- Genre: Telenovela
- Created by: Mandla N, and Mpumelelo Nhlapo
- Written by: Eddie Thaba Bakang Sebatjane Donald Ndlovu Sweety Ntshangase, Wilson Shaddai Elelwani Netshifhire Makanaka Mavengere Veronica Nkosana, Kgomotso Aphane Mashadi Florence Rapeu Tsale Makam Mpo Osei-Tutu Nokuphiwa Magubane Oratile Mogoje Seabela Maila
- Starring: Nomalanga Shozi; Dawn Thandeka King; Sello Maake Ka-Ncube; Zamani Mbatha; Mbali Ngiba; Siphesihle Vazi; Ernest Ndlovu; Nomsa Buthelezi; Thulani Mtsweni; Lwazi Dlamini; Warren Masemola; Sweet Guluva;
- Theme music composer: Bongo Roit
- Composers: Black Brain Pictures Jamele J Ross Senzo Afrika Kurt Slabbert Henwood Bongo Riot Mlindo the Vocalist
- Country of origin: South Africa
- Original languages: English Zulu
- No. of seasons: 1

Production
- Executive producers: Mandla N; Mpumelelo Nhlapo; Annelie van Rooyen;
- Producers: Mandla N; Mpumelelo Nhlapo;
- Camera setup: Multi-camera
- Running time: 22-24 minutes
- Production company: Black Brain Pictures;

Original release
- Network: BET Africa
- Release: 17 August – 26 December 2025

= Black Gold (South African TV series) =

Black Gold is a South African television drama series created by Mandla N and Mpumelelo Nhlapo. It is a BET original series produced by BlackBrain Pictures. The series is the channel's 5th South African telenovela. GQ reviews express explore of power, betrayal, and bloodlines in a gripping telenovela.

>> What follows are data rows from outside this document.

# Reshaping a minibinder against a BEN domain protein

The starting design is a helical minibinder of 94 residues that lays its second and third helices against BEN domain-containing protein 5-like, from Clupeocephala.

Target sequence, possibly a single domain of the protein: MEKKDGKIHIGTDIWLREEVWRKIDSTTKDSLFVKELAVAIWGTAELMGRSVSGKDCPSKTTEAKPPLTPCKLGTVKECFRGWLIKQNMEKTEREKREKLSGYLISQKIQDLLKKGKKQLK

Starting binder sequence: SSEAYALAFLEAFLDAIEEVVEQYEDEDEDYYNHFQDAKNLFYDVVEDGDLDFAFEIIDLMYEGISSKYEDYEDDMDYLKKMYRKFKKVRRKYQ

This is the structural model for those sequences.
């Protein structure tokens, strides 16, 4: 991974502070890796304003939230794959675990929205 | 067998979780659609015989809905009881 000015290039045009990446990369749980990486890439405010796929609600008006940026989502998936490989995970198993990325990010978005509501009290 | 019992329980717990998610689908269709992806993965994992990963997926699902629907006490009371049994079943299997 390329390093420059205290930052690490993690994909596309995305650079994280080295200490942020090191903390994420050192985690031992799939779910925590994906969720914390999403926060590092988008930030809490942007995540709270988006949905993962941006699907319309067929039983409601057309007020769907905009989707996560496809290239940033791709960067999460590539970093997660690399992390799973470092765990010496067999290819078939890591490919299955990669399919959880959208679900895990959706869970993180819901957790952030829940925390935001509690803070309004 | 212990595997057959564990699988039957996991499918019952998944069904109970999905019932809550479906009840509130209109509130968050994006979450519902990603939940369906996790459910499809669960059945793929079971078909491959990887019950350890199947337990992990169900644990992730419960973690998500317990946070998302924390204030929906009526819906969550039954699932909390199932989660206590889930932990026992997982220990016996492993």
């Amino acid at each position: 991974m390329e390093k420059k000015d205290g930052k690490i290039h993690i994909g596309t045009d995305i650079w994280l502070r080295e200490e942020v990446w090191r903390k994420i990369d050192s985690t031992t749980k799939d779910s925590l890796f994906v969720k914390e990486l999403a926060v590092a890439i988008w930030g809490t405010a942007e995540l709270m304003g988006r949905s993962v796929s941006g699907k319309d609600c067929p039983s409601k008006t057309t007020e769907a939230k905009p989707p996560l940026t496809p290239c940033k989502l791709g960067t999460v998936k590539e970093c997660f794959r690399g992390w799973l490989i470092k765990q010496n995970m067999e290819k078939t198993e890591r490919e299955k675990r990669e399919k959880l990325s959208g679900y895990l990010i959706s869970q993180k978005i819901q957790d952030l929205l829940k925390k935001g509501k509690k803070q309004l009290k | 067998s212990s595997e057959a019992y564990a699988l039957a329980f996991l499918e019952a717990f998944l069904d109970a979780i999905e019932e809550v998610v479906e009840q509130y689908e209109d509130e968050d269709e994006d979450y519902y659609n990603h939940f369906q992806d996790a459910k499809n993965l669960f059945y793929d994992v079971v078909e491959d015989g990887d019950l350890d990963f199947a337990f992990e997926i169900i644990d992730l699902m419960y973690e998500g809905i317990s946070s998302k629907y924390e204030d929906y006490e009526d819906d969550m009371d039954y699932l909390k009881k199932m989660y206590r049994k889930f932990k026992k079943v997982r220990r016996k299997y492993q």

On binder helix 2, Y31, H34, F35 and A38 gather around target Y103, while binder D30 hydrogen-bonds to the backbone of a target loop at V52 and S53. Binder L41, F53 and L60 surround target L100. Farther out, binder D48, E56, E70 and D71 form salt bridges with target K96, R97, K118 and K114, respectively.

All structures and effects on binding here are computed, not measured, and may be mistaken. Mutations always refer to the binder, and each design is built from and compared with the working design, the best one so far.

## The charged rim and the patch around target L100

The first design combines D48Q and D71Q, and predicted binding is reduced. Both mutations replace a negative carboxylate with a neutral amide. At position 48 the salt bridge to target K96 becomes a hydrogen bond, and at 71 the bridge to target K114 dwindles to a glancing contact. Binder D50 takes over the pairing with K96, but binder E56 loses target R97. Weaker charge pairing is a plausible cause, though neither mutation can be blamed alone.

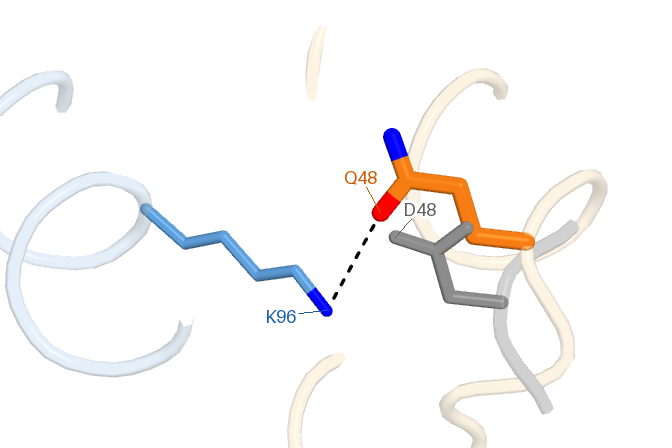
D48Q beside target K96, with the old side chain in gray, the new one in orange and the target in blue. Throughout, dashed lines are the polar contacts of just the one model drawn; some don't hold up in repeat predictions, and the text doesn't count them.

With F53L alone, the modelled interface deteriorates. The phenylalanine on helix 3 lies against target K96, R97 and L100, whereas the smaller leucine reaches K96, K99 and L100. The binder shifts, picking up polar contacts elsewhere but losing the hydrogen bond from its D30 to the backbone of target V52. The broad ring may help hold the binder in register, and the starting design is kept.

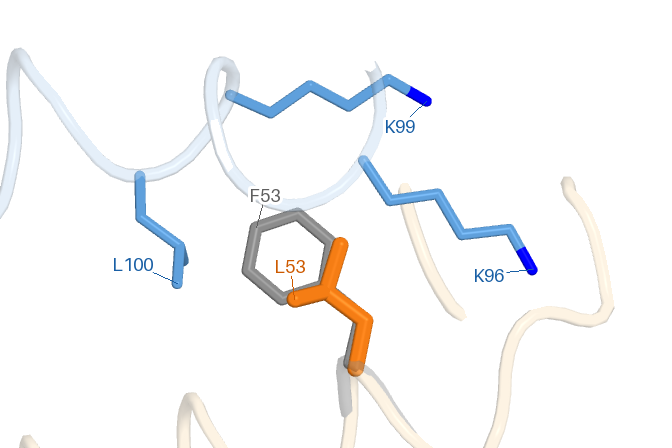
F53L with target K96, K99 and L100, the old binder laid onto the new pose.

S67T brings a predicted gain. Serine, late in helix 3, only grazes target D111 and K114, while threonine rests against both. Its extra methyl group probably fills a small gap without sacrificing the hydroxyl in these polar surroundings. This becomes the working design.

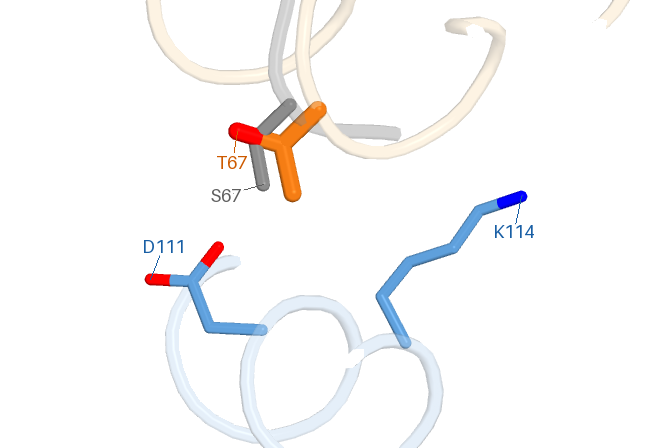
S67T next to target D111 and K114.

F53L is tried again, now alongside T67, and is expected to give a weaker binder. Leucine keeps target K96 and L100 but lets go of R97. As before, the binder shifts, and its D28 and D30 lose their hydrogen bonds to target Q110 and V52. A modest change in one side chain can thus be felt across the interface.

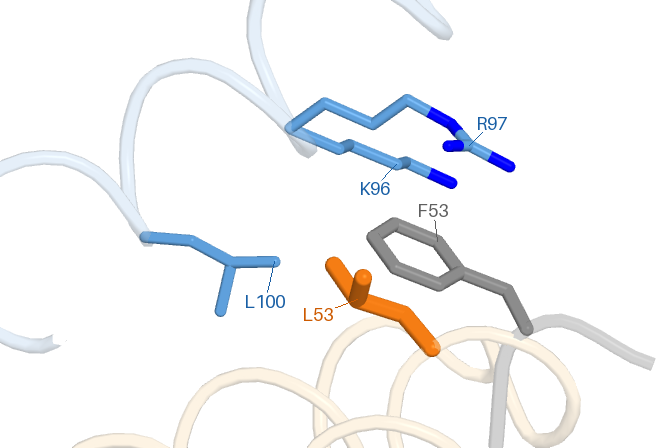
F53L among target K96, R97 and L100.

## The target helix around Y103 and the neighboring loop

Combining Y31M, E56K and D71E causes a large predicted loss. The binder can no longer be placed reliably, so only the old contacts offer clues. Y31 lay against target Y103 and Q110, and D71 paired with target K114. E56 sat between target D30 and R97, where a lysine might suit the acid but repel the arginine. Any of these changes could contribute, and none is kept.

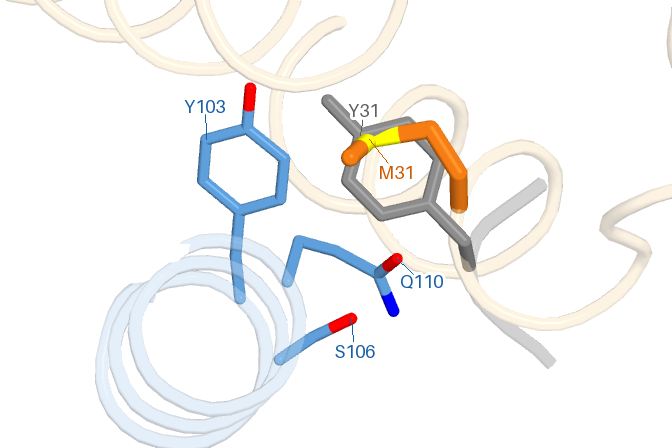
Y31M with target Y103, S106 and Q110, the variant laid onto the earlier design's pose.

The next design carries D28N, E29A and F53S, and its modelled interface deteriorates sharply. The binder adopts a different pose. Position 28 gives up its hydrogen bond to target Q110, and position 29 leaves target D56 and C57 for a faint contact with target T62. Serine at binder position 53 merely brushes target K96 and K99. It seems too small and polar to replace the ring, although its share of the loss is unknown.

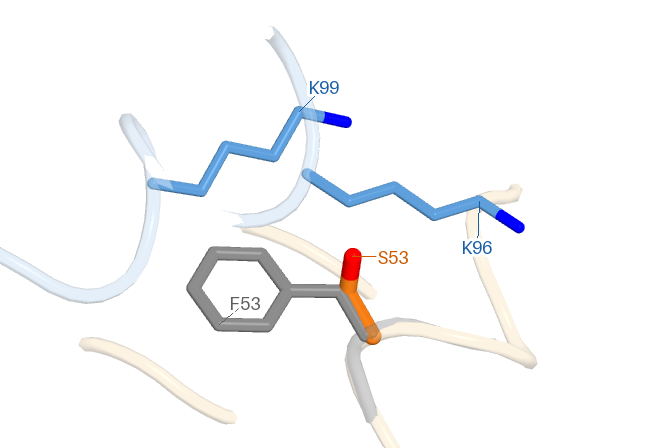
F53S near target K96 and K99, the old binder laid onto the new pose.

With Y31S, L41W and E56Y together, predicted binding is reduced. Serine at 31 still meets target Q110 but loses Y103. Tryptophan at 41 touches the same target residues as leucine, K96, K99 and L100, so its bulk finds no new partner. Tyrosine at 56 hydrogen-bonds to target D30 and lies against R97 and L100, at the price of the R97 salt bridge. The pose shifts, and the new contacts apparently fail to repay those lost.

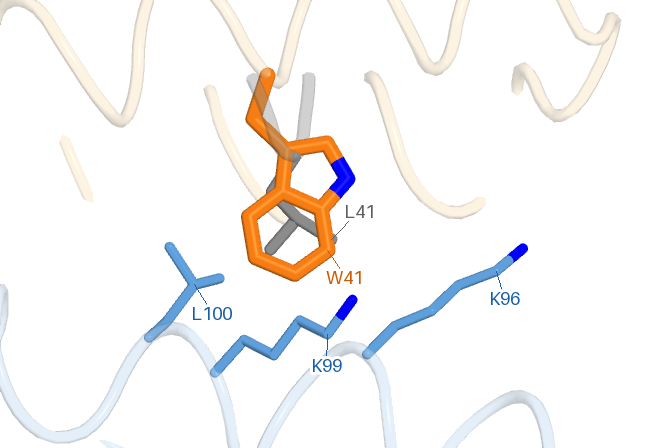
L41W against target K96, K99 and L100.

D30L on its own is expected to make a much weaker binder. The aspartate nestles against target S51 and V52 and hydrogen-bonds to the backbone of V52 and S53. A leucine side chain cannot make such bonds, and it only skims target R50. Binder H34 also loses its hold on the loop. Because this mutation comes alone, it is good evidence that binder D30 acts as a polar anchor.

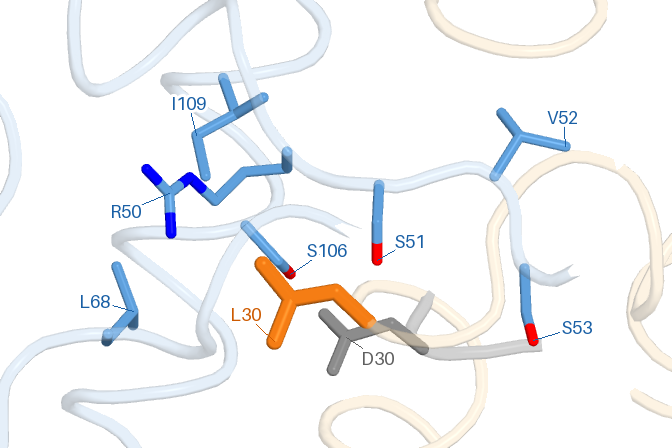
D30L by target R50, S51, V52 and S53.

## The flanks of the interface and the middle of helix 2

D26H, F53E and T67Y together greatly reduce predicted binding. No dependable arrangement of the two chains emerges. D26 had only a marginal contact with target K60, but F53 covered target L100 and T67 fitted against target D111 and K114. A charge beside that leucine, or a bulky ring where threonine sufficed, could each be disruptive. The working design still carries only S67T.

On 4 November 2025, it was announced that filming for Black Gold had been completed, as Paramount's African offices were closing in December 2025.

== Cast ==

| Actor/Actress | Character | Seasons |
Season 1
| Nomalanga Shozi | Amandla Zungu | Main |
| Zamani Mbatha | Zakhele Motsepe | Main |
| Dawn Thandeka King | Florence Zungu | Main |
| Ernest Ndlovu | Bab Ndlovu | Main |
| Sello Maake Ka-Ncube | Tom Motsepe | Main |
| Mbali Ngiba | Busi Motsepe | Main |
| Siphesihle Vazi | Andile Motsepe | Main |
| Nomsa Buthelezi | MaBrrr | Main |
| Warren Masemola | Kotsi | Main |
| Sweet Guluva | Tofolux Mthethwa | Main |
| Zintle Sithole | Abongwe Zungu | Main |
| Lwazi Dlamini | Siyabonga Zungu | Recurring |
| Thulani Mtsweni | Majika | Main |

== Broadcast ==
The series premiered on 17 August 2025 on BET and plays Monday to Friday on DStv channel 129.